Внезапно разнесся дикий вопль: «Отмыка!»

И к плясунам ринулась горстка парней, которые прятались за изгородью по другую сторону дороги и уж, конечно, были в сговоре с цыганами.

Слыша этот клич — «Отмыка!» — все понимали, что затевается традиционное у южных славян умыкание невесты. Какой-то отвергнутый влюбленный узнал, что его милая пошла на луг плясать коло, собрал горстку друзей и теперь они собирались умыкнуть гордячку. Но момент был выбран неудачно. Плясуньи с испуганным визгом попрятались за спины плясунов, среди которых был, возможно, и удачливый соперник похитителя. Натолкнувшись на мгновенный отпор, похитители в смущении остановились. Их было только шестеро, а парней-плясунов одиннадцать, да столько же девушек. Девушки шушукались:

«Это все Омер-портняжка. Он хочет умыкнуть Мару».

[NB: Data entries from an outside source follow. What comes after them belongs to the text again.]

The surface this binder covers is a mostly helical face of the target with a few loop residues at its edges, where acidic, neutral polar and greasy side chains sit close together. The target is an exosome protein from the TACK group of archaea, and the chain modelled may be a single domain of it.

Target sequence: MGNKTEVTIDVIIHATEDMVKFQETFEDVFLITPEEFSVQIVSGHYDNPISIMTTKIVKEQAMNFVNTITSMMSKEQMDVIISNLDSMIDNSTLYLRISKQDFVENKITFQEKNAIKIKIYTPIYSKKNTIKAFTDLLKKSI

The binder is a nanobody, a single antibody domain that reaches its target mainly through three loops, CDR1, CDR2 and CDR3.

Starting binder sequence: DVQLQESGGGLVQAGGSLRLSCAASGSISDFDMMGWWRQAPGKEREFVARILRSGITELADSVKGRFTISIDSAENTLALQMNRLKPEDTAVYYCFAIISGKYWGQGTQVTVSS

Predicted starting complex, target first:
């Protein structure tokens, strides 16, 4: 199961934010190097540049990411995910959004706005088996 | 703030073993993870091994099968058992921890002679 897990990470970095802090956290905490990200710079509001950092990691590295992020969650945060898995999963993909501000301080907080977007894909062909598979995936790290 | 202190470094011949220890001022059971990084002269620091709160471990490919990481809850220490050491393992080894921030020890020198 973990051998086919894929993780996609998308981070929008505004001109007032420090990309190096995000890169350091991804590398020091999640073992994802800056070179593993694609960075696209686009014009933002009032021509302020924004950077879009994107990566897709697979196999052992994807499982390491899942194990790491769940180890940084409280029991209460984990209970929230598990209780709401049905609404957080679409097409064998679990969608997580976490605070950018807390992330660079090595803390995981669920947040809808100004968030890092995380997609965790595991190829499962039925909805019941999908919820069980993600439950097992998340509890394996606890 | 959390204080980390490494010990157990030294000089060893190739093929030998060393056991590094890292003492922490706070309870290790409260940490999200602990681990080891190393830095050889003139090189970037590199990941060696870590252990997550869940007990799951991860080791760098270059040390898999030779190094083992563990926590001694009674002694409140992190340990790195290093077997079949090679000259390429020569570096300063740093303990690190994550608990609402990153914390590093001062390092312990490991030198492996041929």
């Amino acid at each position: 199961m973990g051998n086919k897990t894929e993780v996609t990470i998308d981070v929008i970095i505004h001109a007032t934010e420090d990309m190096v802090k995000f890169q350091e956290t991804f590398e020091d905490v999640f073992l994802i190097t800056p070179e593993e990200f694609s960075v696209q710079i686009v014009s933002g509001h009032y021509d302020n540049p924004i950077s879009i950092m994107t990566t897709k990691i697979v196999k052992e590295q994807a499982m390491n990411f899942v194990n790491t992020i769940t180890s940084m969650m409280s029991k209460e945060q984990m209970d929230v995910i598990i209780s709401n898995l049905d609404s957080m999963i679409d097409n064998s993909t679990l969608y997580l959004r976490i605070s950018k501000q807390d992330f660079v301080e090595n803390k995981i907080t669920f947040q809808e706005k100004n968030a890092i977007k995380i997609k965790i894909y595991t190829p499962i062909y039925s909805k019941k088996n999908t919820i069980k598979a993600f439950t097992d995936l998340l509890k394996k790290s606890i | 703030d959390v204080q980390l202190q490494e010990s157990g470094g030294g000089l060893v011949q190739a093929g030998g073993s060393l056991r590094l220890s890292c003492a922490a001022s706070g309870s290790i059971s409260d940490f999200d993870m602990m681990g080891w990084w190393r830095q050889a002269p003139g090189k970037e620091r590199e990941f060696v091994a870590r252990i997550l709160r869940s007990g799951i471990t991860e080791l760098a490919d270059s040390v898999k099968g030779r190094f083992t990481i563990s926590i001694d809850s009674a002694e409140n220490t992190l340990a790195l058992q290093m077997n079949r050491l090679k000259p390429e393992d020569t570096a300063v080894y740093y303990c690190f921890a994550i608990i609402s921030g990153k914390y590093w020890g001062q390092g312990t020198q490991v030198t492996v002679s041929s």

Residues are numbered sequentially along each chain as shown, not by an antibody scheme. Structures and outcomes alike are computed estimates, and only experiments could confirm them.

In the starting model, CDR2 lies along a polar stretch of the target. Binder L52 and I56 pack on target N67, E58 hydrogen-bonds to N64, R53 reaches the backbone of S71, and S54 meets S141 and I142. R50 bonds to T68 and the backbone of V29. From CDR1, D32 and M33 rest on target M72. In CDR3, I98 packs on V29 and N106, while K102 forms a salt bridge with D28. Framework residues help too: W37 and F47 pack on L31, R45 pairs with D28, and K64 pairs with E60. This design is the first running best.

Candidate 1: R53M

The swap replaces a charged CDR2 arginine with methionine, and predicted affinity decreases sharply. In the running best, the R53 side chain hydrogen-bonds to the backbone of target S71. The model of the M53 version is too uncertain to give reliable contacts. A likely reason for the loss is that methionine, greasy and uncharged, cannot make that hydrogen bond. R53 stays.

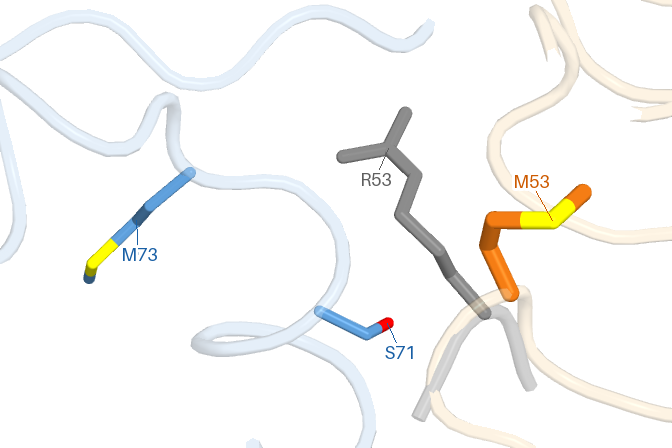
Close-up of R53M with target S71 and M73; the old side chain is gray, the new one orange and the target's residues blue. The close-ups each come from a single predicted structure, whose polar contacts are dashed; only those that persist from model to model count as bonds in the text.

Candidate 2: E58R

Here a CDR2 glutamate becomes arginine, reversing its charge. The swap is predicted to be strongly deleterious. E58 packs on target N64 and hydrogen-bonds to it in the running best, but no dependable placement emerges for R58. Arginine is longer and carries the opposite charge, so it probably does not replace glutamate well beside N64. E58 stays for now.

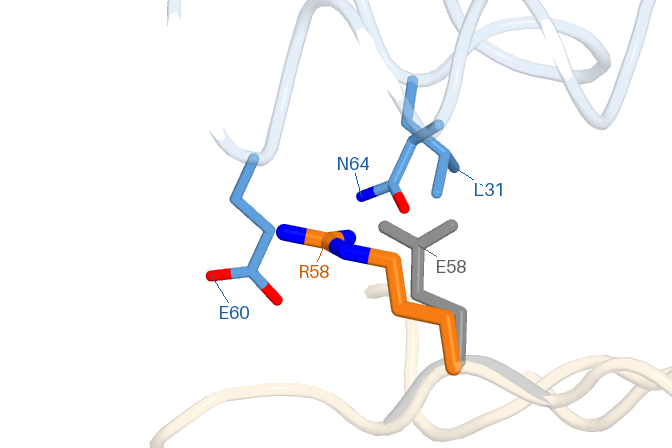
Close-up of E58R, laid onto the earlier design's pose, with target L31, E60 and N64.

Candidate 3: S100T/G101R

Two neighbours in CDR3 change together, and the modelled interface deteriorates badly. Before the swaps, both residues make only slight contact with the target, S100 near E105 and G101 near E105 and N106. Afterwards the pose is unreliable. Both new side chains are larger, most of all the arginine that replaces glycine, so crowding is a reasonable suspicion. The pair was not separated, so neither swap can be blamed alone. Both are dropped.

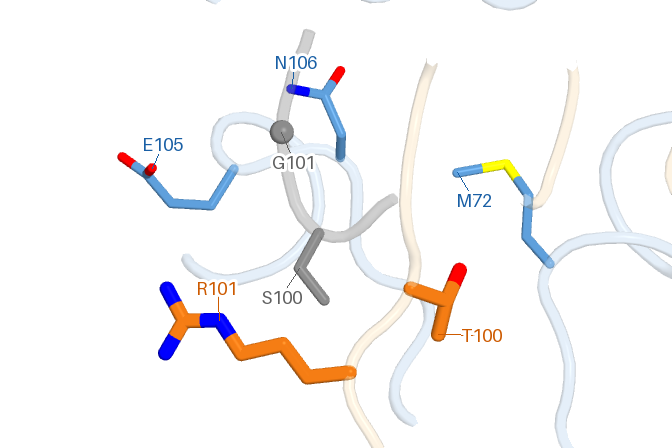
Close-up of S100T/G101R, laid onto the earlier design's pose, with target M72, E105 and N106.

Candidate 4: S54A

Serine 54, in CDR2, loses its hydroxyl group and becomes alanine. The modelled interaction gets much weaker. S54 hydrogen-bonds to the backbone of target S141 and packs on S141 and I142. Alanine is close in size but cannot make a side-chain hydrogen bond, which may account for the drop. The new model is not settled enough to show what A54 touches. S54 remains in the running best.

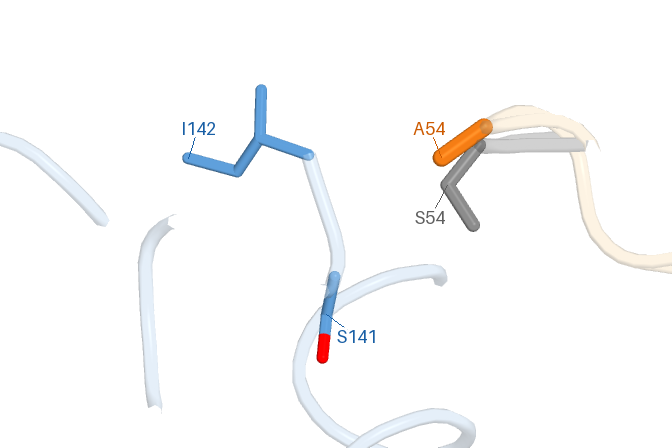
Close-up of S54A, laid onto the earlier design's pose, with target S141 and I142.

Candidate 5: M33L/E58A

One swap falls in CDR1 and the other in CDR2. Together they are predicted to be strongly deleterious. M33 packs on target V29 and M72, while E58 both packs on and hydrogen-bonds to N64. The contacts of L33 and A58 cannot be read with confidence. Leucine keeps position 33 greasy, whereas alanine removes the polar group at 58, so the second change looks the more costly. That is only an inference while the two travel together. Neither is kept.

Омер возглавлял «отмыкарей»; коренастый, чернявый, крепкий как бычок, он дрожал от ярости. Цыгане пощипывали гитарные струны. Глаза Омера сверкнули. Он шагнул вперед и затянул:

Igra kolo, igra kolo nadvadeset idva. U tom kolu, u tom kolu, lipa Mara igra. Kakva Mara, kakva Mara, medna asta una…
Кружит коло, кружит коло, за парою пара. Пляшет в этом хороводе красавица Мара. Ах, медвяные уста у пригожей Мары…

Один из защитников девушек, видный парень, высокий и худощавый, перебил его:

— Омер, сам понимаешь, когда у нас не знают, как зовут девушку, или не хотят называть ее по имени, ее кличут Мара. Ты скажи, про какую девушку кричал «Отмыка!», чтобы она могла себя защитить.

Омер крикнул:

— Про Мару, дочку старого Тенсо.

Миловидная мордашка Мары, смуглая и перепуганная, показалась из-за спин защитников, и девушка сказала:

— Омер, я тебе не желаю зла. Довольно ты попел у меня под окнами и зимой, и летом. Но я тебе ни разу не отвечала. Хорошие ты песни знаешь, но замуж за тебя я не хочу.

Плясуны и плясуньи крикнули: «Прощай, Омер!» — и зашагали к деревне.

«Отмыкари» не препятствовали их отступлению, но, когда цыгане на дороге заиграли «Литании Марко», похитители загнусавили на этот мотив женоненавистническую песенку, которая должна была оскорбить Мару:

Марко, от женщин избави нас, Марко, от этих гадин избави нас, Марко, от этих шлюшек избави нас, Марко, от этих тварей избави нас, Марко, от изменниц подлых избави нас…

Затем Омер в ярости обернулся к товарищам: — А я-то вокруг нее увивался! В прошлом году с ней еще можно было сладить. После коло она угощалась медовым курабье, сливовым пирогом, пшеничными лепешками, топленым свиным салом и медом, что я носил ей из дому. А потом побывала в городе. Насмотрелась там на итальянцев, и евреев, и турков, и венцев, и мало ли на кого еще, может статься, даже на греков, а я их терпеть не могу и всякий раз, как увижу грека, показываю ему пятерню и говорю «Пенде!», потому что для них это самое страшное оскорбление, какое только можно выдумать!

Один из «отмыкарей» возразил:

— Если она видела город, заполучить ее будет нелегко. Да и отец ее тоже кое-что знает о городской жизни. Теперь он презирает древние установления нашего роду-племени и, того и гляди, жалобу подаст. Если поступит жалоба на традиционную «отмыку», похитителей строго накажут, а девушку вернут отцу с жандармами.